PHILADELPHIA — Dr. Baruch S. Blumberg, who shared the 1976 Nobel Prize in physiology or medicine for his discovery of the hepatitis B virus, has died at age 85.
He collapsed Tuesday while he was at NASA’s Ames Research Center in Moffett Field, Calif., to give a speech, his son George Blumberg said Wednesday.
Blumberg shared the 1976 Nobel Prize with D. Carleton Gajdusek for their "discoveries concerning new mechanisms for the origin and dissemination of infectious diseases,” according to the citation from the prize announcement that year by the Karolinska Institute, a medical university in Stockholm, Sweden.

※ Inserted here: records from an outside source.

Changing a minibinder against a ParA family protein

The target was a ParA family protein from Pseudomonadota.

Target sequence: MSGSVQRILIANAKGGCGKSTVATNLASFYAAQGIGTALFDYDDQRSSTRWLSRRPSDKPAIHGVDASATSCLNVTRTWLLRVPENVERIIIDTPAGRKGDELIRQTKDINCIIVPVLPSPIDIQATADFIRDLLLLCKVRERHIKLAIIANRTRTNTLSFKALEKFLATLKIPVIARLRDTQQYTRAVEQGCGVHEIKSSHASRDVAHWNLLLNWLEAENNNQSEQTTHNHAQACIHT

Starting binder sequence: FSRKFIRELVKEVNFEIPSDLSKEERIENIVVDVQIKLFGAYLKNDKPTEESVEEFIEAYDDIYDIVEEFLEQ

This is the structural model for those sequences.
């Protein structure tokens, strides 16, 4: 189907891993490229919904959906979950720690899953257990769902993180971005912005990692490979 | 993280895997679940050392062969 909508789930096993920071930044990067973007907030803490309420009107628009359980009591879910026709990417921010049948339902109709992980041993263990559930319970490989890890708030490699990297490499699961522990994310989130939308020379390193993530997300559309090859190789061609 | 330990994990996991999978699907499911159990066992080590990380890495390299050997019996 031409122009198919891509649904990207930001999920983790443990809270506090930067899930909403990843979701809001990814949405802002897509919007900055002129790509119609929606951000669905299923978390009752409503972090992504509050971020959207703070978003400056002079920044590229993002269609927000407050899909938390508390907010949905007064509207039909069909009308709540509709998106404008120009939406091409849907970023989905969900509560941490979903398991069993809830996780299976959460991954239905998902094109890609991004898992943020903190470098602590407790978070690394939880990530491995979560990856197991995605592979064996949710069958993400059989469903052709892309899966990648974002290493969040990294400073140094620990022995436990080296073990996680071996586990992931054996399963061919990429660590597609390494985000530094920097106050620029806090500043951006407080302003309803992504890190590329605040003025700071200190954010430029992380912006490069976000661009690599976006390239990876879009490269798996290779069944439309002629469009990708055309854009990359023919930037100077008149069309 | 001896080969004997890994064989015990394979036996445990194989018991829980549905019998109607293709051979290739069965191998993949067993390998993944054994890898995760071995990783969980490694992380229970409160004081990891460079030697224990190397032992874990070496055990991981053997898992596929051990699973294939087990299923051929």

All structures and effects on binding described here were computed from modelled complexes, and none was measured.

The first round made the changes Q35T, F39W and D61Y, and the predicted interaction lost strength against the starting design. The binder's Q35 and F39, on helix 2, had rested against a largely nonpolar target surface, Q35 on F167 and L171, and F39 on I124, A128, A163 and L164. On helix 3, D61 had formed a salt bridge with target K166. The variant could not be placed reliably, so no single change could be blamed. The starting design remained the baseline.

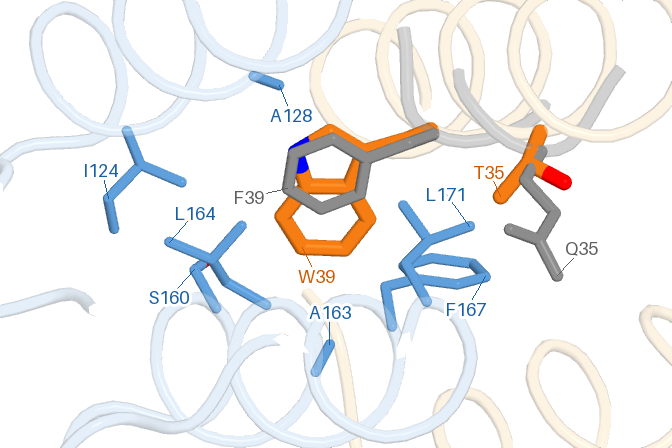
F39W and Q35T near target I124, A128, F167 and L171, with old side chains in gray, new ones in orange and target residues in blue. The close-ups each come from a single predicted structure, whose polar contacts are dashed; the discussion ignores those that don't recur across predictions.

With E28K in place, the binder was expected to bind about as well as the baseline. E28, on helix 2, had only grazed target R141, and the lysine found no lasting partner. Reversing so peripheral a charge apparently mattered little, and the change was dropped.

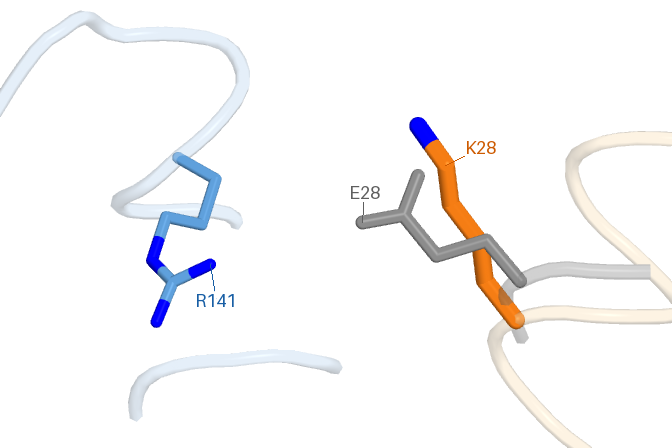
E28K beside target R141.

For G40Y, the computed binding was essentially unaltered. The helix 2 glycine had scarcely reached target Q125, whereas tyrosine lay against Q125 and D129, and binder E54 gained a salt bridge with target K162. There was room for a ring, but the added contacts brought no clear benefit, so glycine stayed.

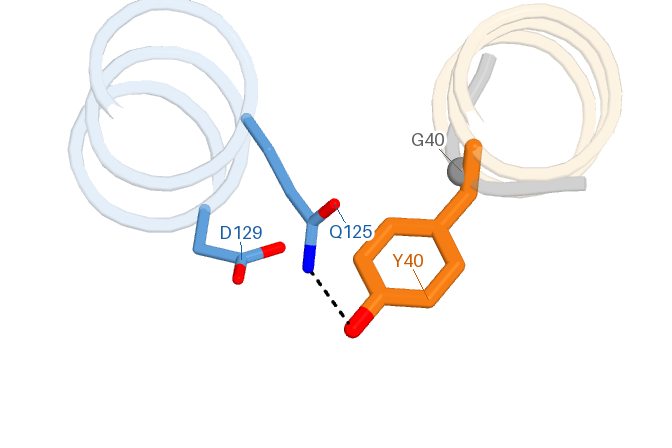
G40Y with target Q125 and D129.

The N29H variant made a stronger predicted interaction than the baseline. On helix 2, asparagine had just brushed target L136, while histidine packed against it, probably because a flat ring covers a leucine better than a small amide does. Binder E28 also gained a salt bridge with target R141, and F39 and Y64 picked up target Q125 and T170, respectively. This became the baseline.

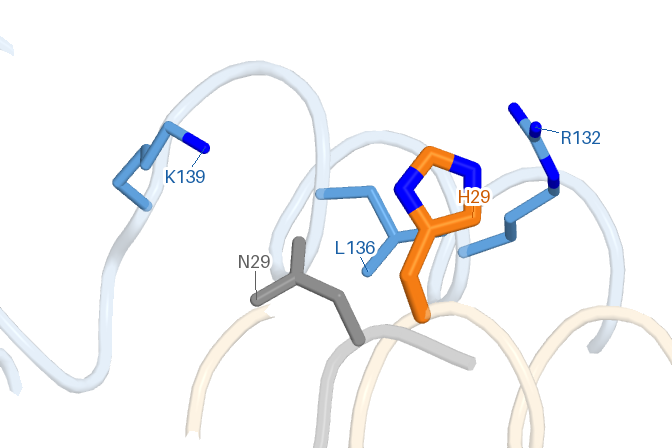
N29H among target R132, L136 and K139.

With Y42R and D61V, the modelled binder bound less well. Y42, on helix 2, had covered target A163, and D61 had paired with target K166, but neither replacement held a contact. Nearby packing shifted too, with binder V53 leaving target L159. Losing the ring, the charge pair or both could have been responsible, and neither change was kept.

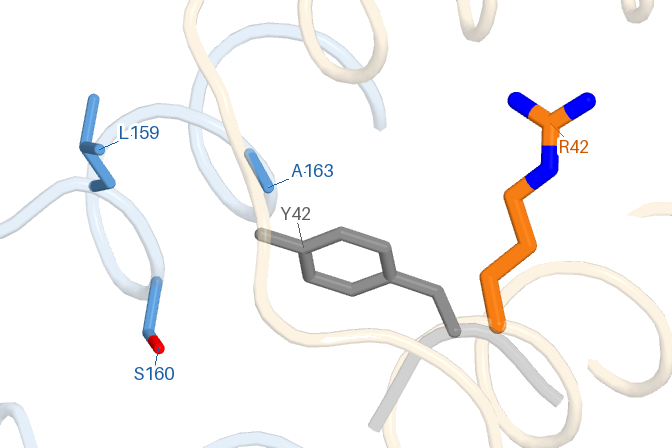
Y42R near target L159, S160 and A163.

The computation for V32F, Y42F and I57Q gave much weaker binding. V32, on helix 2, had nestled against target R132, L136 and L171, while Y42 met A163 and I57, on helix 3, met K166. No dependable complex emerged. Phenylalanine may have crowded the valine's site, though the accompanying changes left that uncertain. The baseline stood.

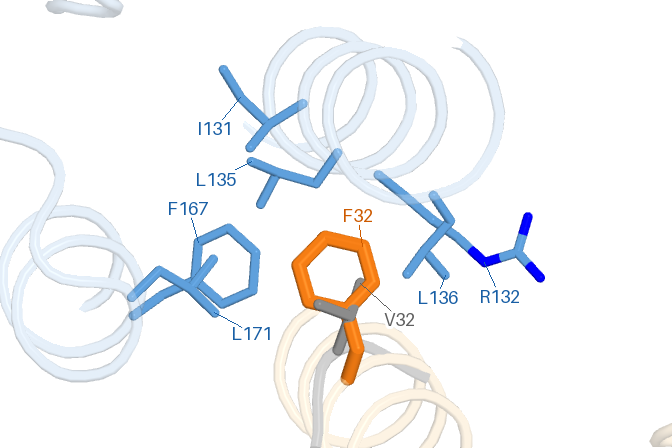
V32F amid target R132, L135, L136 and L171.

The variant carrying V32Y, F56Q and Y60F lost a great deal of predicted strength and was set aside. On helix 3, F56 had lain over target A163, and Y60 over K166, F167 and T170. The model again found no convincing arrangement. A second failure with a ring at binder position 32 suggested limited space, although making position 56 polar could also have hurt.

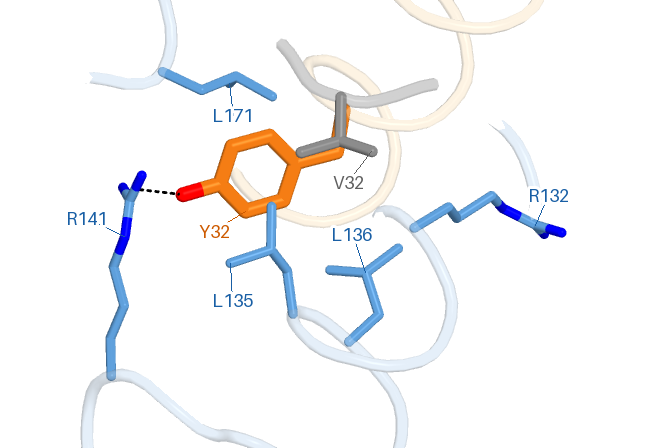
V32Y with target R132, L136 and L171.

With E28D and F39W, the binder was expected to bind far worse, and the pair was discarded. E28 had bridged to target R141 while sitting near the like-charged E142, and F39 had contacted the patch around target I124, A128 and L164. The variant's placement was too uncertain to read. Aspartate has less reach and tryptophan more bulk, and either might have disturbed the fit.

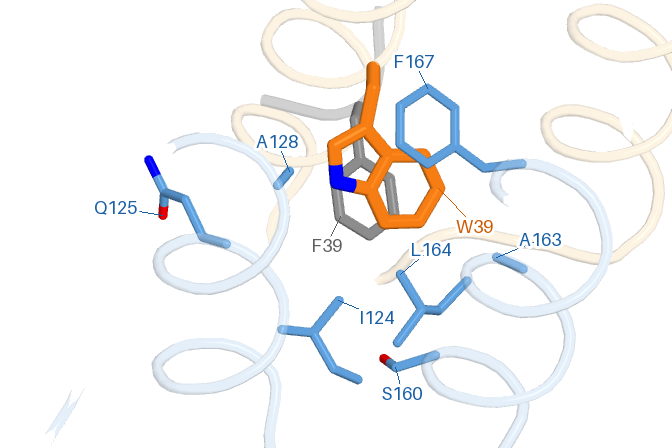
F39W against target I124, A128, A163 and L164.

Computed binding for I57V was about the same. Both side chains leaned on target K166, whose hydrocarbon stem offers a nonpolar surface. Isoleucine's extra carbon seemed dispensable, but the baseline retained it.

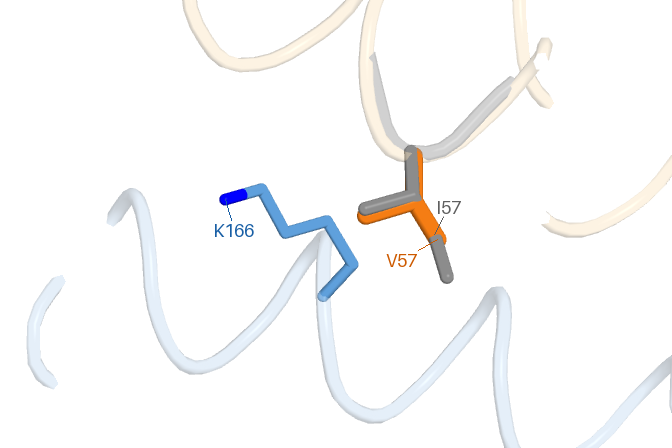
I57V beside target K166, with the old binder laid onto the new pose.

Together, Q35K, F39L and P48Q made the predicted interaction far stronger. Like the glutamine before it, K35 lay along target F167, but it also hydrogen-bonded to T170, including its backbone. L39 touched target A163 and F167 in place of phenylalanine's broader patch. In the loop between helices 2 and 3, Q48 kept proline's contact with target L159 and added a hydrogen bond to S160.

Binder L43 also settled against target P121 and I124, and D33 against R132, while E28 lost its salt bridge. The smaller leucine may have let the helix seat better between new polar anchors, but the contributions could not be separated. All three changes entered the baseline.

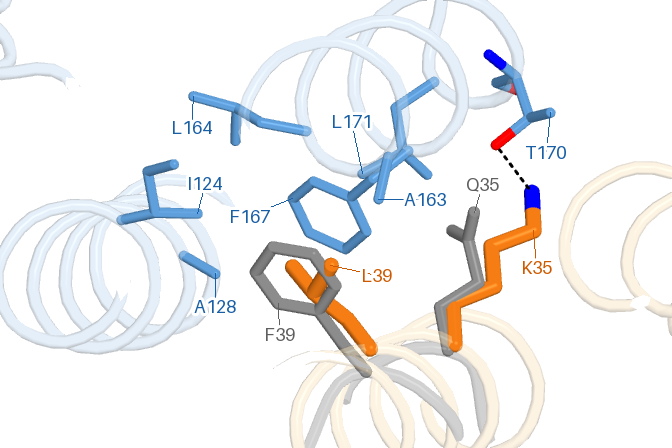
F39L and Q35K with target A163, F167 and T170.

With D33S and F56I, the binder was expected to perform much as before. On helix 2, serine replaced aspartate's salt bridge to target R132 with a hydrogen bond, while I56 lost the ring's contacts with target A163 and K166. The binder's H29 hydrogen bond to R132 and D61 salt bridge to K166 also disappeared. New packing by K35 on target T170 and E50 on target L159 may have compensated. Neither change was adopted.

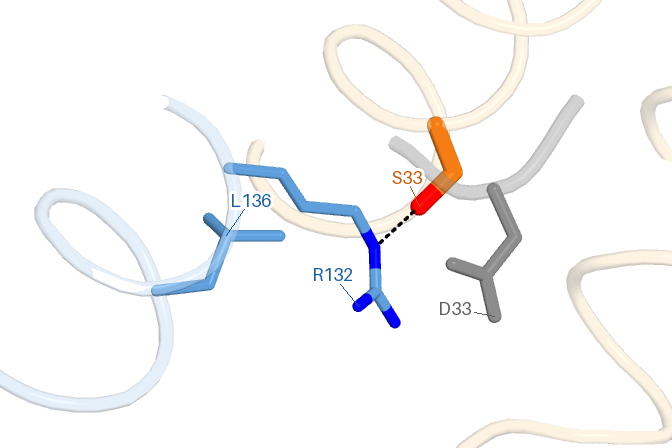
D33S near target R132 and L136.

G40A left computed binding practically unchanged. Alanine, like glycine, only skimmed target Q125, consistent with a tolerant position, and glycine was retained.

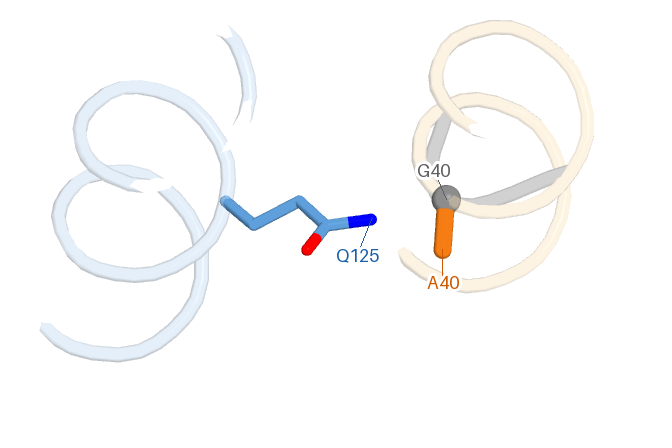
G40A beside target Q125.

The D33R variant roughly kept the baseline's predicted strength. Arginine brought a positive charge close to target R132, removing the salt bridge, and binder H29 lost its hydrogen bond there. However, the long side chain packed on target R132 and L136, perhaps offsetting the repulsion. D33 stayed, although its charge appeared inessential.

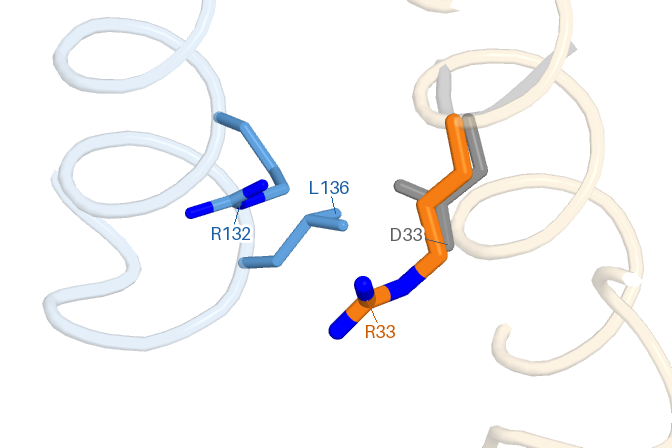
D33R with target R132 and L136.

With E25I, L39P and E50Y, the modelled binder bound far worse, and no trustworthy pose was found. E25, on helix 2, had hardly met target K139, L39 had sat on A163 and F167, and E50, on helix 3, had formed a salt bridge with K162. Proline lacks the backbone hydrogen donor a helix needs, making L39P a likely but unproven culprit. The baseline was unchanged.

Gajdusek, who died in 2008, shared the prize for his work on so-called slow viruses, infectious agents, including one implicated in mad-cow disease.
Blumberg, born in New York City, in 1925, studied at Union College and at Columbia University and later at the University of Oxford’s Balliol College in England, according to a biography on the website of the Fox Chase Cancer Center in Philadelphia. He returned to the United States in 1957 to join the National Institutes of Health and headed its Geographic Medicine and Genetics Section until 1964, when he joined Fox Chase, where he did a lot of his work.
After identifying hepatitis B in 1967, Blumberg and colleagues developed blood tests to allow blood banks to screen for the virus, amassed evidence of a link between hepatitis B and liver cancer and devised a new way to make a vaccine against the virus, the first vaccine capable of preventing a human cancer, the center said.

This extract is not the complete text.